Difficile stare in casa con la calura estiva: meglio cercare refrigerio o al mare o anche in paese, per chi non può raggiungere località balneari, tutto fuorché stare in casa. E allora nel Sannio per ravvivare le serate estive ecco la stagione delle sagre. Borghi meravigliosi ravvivati da tante persone in strada, luci, canti e anche ottimo cibo. Spesso, però, si esagera: ecco che tra le varie sagre che valorizzano borghi e prodotti tipici sanniti compaiono rassegne che hanno tutta l'aria di essere intruse. Si sa: ognuno vuol organizzare, ogni centro vuole intercettare turisti, emigranti che tornano nel Sannio per le ferie estive e cittadini dei comuni vicini, perciò più sagre si organizzano meglio è... ma è poi tanto vero?

Se da un lato ci sono tante sagre storiche con a tema prodotti realmente del territorio ecco che negli anni sono comparse anche sagre “singolari”: c'è chi organizza quella della pasta al salmone, seppur di salmoni che nuotano controcorrente tra Calore e Sabato non se ne vedano spessissimo, chi basa la rassegna su pesci e frutti di mare... magari però risultando membro di una comunità montana... mancano ancora le sagre del sushi e quella della renna, ma si confida che arrivino quando sarà dimostrato che emigranti sanniti hanno portato la tradizione di arrotolare riso e pesce nelle alghe, in Giappone, o di fare polpette in Svezia sostituendo il macinato di vitello e il ragù di pomodori, la domenica, con renna e lamponi.

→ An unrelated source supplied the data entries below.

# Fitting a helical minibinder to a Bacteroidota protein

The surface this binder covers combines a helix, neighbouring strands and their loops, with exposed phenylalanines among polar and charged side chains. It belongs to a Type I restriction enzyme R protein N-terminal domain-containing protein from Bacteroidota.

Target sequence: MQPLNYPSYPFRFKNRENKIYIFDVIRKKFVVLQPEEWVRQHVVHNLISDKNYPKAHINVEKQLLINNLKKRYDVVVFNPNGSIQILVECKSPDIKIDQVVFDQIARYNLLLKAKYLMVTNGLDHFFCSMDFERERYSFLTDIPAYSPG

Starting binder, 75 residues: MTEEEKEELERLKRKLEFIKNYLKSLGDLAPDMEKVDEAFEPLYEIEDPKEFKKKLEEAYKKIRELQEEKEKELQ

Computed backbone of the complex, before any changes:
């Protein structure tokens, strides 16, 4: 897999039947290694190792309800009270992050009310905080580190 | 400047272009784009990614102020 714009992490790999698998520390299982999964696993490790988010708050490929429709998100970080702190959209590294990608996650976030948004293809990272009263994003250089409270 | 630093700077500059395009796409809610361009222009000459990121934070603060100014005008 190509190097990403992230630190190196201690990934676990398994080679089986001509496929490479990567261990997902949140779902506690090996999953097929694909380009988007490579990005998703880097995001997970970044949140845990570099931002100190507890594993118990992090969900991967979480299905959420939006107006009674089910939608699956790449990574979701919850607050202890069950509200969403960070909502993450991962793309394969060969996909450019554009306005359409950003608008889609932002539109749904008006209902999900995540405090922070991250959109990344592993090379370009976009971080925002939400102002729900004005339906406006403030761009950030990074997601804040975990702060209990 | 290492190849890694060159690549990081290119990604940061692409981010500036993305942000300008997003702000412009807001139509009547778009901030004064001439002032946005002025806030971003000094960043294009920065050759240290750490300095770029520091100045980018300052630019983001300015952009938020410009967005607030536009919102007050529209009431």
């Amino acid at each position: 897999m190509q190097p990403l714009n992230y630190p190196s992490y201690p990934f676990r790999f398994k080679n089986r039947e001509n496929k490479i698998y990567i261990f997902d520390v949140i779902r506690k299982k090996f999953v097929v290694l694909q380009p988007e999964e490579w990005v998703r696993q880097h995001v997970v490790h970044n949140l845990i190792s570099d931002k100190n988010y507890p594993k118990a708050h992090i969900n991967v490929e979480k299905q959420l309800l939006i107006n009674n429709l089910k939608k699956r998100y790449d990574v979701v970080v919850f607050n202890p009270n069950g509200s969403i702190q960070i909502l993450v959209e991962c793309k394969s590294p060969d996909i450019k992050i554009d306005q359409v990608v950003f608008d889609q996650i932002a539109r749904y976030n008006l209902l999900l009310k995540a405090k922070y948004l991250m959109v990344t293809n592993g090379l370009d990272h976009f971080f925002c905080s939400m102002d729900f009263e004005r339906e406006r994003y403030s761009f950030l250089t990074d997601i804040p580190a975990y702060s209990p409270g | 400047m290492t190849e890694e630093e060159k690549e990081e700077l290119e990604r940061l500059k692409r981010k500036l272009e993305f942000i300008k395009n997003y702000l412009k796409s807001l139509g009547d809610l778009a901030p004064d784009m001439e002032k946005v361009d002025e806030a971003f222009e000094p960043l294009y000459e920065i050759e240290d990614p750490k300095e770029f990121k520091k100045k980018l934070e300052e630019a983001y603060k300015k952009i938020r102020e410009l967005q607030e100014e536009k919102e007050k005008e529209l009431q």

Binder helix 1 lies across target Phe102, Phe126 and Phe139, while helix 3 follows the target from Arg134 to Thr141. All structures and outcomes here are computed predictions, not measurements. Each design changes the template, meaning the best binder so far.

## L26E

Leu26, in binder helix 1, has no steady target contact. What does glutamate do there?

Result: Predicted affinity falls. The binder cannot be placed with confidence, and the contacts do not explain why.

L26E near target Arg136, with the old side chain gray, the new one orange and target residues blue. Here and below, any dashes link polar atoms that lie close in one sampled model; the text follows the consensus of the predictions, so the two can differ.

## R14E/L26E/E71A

Di fronte a questa esagerazione la Confimpresa di Benevento ha provato a prendere le contromisure: partendo dall'assunto che due sagre su tre, in Italia, sono “tarocche” e cioè non hanno alcuna attinenza coi territori in cui vengono svolte e coi loro prodotti, l'associazione, guidata dal presidente Rino De Girolamo e dal direttore Carlos Sorrentino ha deciso di avviare una sorta di censimento, in collaborazione col presidente provinciale delle Pro Loco, per salvaguardare le sagre buone.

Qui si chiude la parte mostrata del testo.